MIT Automation Clinic

The Automation Clinic is an applied research and education program to understand how organizations make new technologies work in practice. MIT researchers and their partners work with organizations to learn the problems they aim to solve with new technologies, the challenges they face in deploying them, and the consequences for their workers, customers, and society. The aim is to train engineers and managers in what we call “positive-sum automation,” or technology that improves productivity for organizations while also increasing flexibility for workers.

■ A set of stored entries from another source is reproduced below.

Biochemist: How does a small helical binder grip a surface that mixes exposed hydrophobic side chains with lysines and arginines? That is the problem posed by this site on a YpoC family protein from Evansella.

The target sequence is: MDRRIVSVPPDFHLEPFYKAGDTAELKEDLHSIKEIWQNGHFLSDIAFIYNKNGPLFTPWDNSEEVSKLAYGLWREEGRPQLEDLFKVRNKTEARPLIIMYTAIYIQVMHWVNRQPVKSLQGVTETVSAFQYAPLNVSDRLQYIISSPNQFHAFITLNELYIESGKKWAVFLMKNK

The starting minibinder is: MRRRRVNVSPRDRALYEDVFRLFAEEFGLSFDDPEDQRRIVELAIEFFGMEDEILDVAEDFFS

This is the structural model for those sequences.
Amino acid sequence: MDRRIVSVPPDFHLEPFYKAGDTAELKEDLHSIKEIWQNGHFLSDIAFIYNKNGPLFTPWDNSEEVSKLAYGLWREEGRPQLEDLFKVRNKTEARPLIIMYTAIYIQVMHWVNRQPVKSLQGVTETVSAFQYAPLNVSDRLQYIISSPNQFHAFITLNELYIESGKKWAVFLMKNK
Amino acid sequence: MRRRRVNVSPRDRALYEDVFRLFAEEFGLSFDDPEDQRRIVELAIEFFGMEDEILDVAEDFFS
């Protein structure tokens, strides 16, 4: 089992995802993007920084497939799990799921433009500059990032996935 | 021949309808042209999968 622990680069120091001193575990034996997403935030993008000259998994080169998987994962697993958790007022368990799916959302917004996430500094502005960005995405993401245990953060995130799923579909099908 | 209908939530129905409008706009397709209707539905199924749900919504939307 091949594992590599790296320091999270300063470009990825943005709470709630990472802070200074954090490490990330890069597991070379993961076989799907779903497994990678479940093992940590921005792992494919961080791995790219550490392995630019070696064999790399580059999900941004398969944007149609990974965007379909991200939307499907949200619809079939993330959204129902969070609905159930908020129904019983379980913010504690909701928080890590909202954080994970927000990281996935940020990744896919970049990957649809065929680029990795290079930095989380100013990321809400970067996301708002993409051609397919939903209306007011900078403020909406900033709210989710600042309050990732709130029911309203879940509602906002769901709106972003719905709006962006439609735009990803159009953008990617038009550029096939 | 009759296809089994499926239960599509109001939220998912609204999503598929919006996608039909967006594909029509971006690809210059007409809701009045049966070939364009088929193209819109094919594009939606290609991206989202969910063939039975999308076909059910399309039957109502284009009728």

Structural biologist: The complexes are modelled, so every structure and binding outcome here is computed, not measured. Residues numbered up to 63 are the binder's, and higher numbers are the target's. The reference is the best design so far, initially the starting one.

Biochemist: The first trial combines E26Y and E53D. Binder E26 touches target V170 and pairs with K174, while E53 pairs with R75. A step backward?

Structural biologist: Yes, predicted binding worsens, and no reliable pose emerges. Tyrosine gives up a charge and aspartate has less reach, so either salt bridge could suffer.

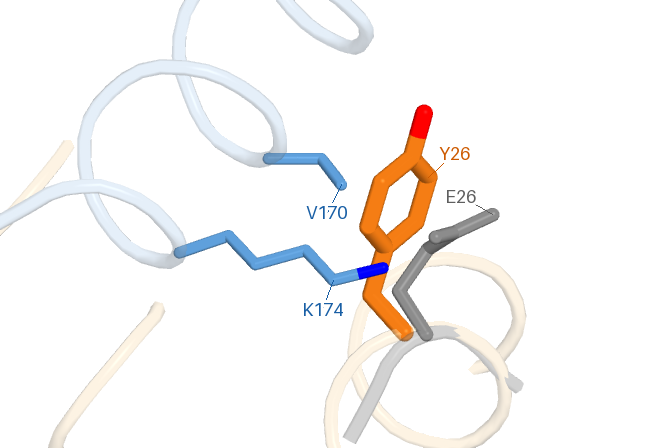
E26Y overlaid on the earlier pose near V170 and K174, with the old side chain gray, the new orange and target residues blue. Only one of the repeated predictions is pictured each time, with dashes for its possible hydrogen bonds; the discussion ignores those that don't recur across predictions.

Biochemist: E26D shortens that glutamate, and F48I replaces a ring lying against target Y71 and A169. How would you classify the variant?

In 2022, the clinic launched in New England and has since developed partnerships with the Commonwealth of Massachusetts and studied automation projects at more than 20 industry participants. The Clinic is producing a series of digital case studies to teach the next generation of engineers and managers, as well as short documentaries illustrating the promise and challenges of automation. Episodes of 10-15 minutes will be published on YouTube and shared via MIT online channels.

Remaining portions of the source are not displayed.